--- Provided data ---

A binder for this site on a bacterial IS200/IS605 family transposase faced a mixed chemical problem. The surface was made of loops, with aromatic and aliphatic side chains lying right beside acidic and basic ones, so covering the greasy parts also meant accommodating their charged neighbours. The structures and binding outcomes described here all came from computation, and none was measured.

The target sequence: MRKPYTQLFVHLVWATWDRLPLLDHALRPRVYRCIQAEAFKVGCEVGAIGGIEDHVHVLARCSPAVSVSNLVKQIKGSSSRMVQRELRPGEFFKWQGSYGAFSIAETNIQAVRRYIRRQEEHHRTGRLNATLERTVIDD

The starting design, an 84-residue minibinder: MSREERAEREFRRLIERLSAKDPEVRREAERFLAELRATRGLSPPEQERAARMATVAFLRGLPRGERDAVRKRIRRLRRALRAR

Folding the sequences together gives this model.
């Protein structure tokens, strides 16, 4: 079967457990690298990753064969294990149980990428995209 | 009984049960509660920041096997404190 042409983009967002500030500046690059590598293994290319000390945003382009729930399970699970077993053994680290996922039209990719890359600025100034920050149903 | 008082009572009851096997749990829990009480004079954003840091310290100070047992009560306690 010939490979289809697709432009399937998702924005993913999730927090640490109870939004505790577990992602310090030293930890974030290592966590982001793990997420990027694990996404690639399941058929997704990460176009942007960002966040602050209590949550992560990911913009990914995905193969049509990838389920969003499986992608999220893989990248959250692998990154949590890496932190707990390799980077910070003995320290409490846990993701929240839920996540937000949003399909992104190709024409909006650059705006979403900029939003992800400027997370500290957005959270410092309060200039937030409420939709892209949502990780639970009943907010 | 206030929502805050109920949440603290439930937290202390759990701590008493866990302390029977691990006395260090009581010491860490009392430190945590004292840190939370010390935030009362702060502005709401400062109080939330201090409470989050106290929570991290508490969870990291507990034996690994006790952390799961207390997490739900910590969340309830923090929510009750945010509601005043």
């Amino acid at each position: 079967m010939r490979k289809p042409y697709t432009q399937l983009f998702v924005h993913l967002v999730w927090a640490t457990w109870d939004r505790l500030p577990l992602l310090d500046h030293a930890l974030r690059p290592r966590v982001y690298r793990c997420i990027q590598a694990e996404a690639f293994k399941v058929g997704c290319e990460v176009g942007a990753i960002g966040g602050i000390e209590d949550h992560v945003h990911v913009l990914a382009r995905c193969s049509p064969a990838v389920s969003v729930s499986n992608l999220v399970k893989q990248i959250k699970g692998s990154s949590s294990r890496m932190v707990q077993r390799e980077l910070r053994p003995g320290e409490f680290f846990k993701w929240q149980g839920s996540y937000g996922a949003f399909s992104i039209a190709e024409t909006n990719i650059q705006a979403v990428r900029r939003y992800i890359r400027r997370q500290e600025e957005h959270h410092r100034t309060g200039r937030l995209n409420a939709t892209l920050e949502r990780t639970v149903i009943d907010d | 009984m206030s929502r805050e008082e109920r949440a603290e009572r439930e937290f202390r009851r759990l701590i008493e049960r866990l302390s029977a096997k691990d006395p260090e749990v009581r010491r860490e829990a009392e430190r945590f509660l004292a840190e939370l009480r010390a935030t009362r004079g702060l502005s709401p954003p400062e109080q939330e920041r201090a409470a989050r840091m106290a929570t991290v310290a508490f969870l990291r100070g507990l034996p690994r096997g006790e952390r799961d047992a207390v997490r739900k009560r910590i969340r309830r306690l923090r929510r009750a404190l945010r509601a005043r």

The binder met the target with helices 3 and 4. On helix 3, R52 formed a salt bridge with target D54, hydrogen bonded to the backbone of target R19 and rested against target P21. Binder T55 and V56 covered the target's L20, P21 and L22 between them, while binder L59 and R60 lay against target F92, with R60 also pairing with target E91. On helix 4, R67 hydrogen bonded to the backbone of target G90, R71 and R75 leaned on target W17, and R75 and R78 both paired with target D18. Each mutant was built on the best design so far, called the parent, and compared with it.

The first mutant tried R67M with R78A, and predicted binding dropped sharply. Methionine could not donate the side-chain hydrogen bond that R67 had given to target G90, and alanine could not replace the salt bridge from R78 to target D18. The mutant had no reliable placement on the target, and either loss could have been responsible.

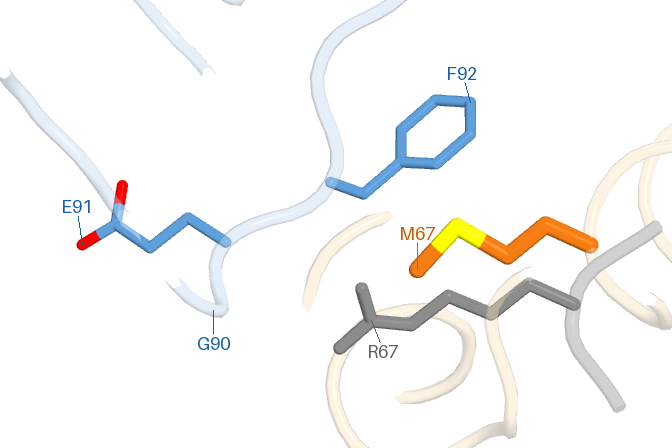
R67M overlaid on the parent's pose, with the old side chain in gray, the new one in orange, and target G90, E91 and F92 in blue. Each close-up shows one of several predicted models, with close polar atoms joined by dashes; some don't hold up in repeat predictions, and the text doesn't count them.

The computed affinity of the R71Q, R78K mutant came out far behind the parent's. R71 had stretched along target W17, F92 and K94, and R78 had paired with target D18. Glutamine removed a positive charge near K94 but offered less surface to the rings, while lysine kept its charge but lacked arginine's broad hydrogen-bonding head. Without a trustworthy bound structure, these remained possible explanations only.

---
--- Provided data ---

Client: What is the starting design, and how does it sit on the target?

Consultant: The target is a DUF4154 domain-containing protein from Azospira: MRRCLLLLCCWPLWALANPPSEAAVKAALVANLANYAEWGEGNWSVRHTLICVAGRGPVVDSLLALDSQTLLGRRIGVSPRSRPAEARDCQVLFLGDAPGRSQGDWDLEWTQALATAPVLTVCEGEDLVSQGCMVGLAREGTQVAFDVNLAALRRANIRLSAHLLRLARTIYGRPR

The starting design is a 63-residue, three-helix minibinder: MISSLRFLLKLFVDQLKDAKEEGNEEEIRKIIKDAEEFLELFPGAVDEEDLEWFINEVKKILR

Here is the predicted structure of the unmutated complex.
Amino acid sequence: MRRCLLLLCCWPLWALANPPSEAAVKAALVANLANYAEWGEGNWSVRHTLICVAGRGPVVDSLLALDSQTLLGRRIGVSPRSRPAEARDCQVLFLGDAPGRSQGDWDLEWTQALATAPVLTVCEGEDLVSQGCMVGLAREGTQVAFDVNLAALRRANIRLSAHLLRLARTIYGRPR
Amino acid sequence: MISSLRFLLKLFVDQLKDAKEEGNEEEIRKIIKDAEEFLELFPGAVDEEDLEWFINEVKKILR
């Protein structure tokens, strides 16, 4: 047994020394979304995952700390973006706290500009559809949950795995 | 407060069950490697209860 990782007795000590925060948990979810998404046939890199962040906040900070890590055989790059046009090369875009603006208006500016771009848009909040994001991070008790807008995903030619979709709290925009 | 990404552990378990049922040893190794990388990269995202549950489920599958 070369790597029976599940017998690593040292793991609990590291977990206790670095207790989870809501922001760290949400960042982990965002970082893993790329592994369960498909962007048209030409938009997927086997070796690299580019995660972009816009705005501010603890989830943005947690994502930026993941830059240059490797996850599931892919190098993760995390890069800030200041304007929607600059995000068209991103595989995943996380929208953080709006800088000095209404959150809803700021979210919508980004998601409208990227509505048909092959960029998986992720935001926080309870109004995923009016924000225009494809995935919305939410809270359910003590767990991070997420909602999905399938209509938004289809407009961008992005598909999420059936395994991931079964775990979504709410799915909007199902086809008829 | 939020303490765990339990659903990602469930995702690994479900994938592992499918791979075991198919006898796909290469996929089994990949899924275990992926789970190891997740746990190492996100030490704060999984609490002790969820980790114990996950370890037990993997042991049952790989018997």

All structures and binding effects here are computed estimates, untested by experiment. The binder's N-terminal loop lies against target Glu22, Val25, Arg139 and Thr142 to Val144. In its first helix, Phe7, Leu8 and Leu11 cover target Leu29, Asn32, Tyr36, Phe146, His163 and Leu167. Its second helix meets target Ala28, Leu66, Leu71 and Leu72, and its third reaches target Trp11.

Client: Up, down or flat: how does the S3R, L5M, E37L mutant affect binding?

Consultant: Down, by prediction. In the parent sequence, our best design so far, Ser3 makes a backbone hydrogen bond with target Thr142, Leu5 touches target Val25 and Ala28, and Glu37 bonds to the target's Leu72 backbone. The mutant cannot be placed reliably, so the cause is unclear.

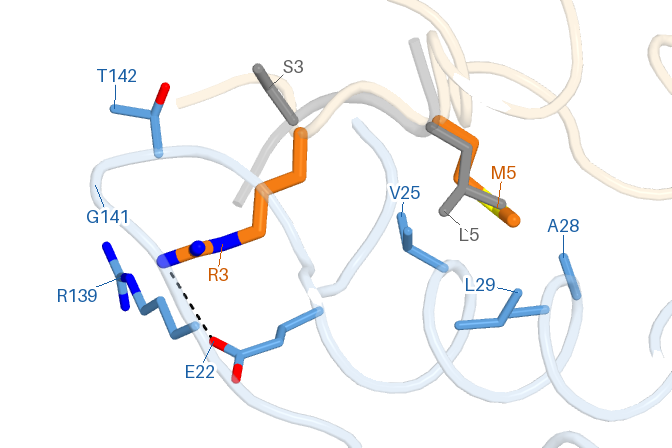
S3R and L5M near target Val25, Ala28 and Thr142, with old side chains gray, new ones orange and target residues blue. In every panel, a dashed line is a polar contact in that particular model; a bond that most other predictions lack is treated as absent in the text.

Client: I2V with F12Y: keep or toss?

---

(Work to complete) Return only the stretch of the material above from the line holding "R67M overlaid on" through the line holding "The computed affinity", copied exactly.

(Completed exercise)
R67M overlaid on the parent's pose, with the old side chain in gray, the new one in orange, and target G90, E91 and F92 in blue. Each close-up shows one of several predicted models, with close polar atoms joined by dashes; some don't hold up in repeat predictions, and the text doesn't count them.

The computed affinity of the R71Q, R78K mutant came out far behind the parent's. R71 had stretched along target W17, F92 and K94, and R78 had paired with target D18. Glutamine removed a positive charge near K94 but offered less surface to the rings, while lysine kept its charge but lacked arginine's broad hydrogen-bonding head. Without a trustworthy bound structure, these remained possible explanations only.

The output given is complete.